- Try it: Would you give the number of lines below in which the string "model" appears? Nothing else is needed.
== Records shown
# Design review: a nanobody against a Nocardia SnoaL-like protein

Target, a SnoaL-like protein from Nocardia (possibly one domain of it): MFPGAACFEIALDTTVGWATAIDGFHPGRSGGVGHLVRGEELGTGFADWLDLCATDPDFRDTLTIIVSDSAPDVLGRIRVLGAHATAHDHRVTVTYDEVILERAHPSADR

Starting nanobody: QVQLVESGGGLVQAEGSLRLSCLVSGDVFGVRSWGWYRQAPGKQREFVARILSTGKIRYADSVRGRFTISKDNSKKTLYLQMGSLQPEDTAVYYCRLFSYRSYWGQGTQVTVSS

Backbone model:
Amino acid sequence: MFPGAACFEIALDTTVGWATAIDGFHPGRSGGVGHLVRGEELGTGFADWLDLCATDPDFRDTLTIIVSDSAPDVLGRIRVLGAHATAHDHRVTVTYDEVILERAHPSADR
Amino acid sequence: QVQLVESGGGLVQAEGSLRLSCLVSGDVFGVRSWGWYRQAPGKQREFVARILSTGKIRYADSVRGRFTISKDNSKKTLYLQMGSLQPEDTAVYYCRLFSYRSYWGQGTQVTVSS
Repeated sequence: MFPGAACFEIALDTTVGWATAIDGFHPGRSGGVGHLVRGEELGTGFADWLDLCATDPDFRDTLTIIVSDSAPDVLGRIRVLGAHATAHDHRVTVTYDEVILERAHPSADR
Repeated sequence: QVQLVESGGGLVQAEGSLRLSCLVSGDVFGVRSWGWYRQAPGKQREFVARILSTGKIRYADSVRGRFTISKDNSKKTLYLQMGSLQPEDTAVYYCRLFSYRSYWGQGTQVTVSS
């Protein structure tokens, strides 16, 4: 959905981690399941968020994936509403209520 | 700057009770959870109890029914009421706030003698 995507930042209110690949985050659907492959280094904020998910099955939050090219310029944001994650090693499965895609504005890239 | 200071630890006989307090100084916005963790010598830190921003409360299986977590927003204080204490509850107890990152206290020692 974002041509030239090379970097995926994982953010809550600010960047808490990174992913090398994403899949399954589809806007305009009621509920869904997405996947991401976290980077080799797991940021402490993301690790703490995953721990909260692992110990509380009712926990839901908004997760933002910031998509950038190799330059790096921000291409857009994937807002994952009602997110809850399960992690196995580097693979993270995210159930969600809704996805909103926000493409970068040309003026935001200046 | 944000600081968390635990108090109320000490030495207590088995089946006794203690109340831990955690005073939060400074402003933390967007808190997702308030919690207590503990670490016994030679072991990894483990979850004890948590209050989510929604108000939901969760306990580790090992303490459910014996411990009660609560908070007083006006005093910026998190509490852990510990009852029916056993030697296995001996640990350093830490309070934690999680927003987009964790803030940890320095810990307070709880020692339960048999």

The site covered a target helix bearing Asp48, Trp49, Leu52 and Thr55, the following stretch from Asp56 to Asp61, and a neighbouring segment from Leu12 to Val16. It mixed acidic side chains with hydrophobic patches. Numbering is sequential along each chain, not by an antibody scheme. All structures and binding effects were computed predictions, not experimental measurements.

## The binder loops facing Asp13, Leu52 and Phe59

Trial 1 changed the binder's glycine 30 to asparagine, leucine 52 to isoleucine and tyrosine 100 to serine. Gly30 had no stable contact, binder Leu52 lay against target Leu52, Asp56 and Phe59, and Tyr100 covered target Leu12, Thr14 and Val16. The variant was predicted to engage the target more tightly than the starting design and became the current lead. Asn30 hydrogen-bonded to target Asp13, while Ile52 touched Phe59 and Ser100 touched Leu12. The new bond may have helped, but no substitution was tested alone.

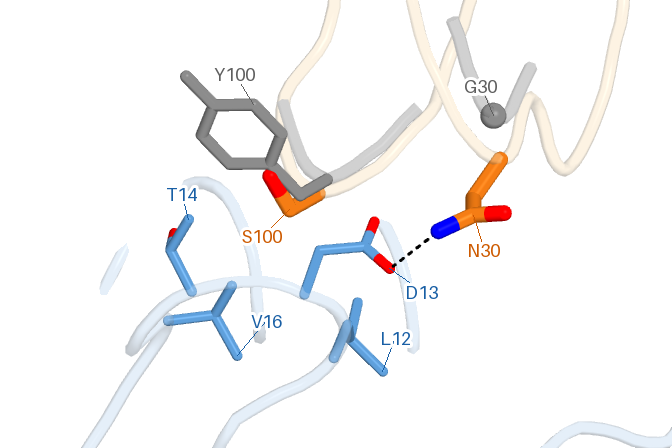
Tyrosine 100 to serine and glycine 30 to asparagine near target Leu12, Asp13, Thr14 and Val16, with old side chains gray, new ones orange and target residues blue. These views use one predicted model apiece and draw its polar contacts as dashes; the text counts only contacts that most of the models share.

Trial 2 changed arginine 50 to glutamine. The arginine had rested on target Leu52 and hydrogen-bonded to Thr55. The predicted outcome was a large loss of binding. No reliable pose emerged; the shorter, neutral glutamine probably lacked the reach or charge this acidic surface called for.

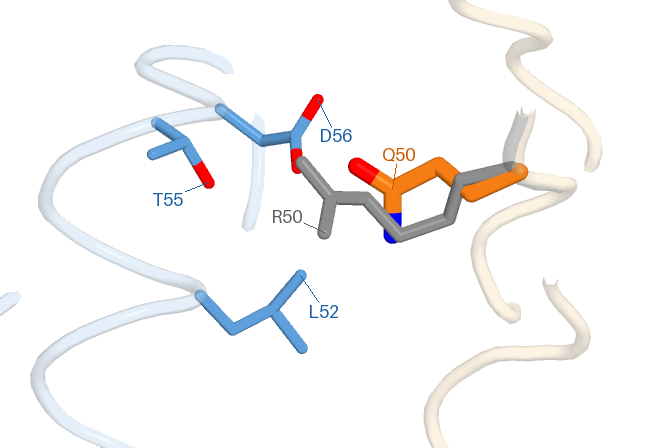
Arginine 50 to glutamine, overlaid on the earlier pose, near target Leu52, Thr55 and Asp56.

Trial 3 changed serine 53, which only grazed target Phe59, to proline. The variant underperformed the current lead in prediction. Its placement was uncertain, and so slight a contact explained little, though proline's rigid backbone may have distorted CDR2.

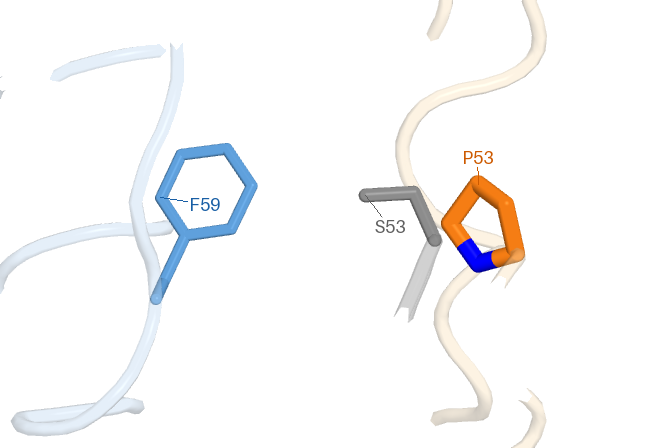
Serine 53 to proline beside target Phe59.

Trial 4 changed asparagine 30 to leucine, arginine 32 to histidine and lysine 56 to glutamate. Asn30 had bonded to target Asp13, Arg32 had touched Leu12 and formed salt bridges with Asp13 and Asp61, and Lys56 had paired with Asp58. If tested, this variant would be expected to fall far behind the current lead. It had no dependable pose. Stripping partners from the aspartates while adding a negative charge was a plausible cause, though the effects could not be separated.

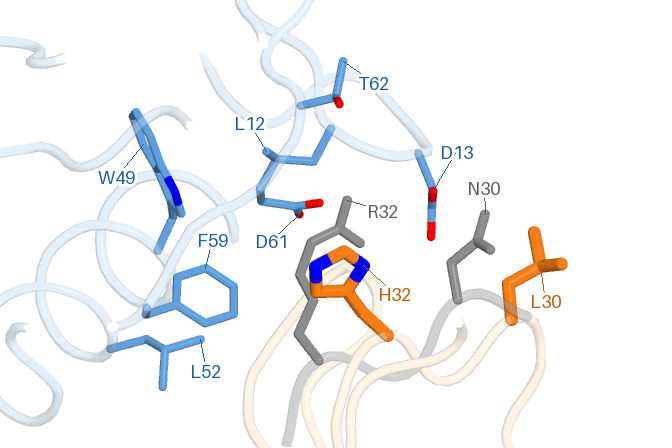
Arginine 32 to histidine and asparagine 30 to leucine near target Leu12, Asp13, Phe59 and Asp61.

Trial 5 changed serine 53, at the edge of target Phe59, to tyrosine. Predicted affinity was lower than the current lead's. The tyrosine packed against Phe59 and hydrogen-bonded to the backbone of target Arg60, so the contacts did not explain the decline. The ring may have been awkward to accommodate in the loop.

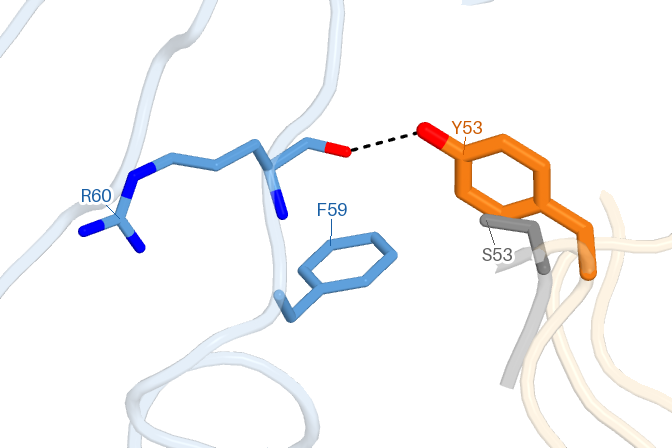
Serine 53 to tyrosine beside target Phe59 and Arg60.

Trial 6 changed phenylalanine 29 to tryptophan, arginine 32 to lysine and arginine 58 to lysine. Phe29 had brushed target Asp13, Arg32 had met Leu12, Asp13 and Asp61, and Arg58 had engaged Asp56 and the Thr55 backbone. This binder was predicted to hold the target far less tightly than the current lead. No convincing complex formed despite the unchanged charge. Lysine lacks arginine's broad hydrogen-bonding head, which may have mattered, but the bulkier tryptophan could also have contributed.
====
- Solution for this problem: 2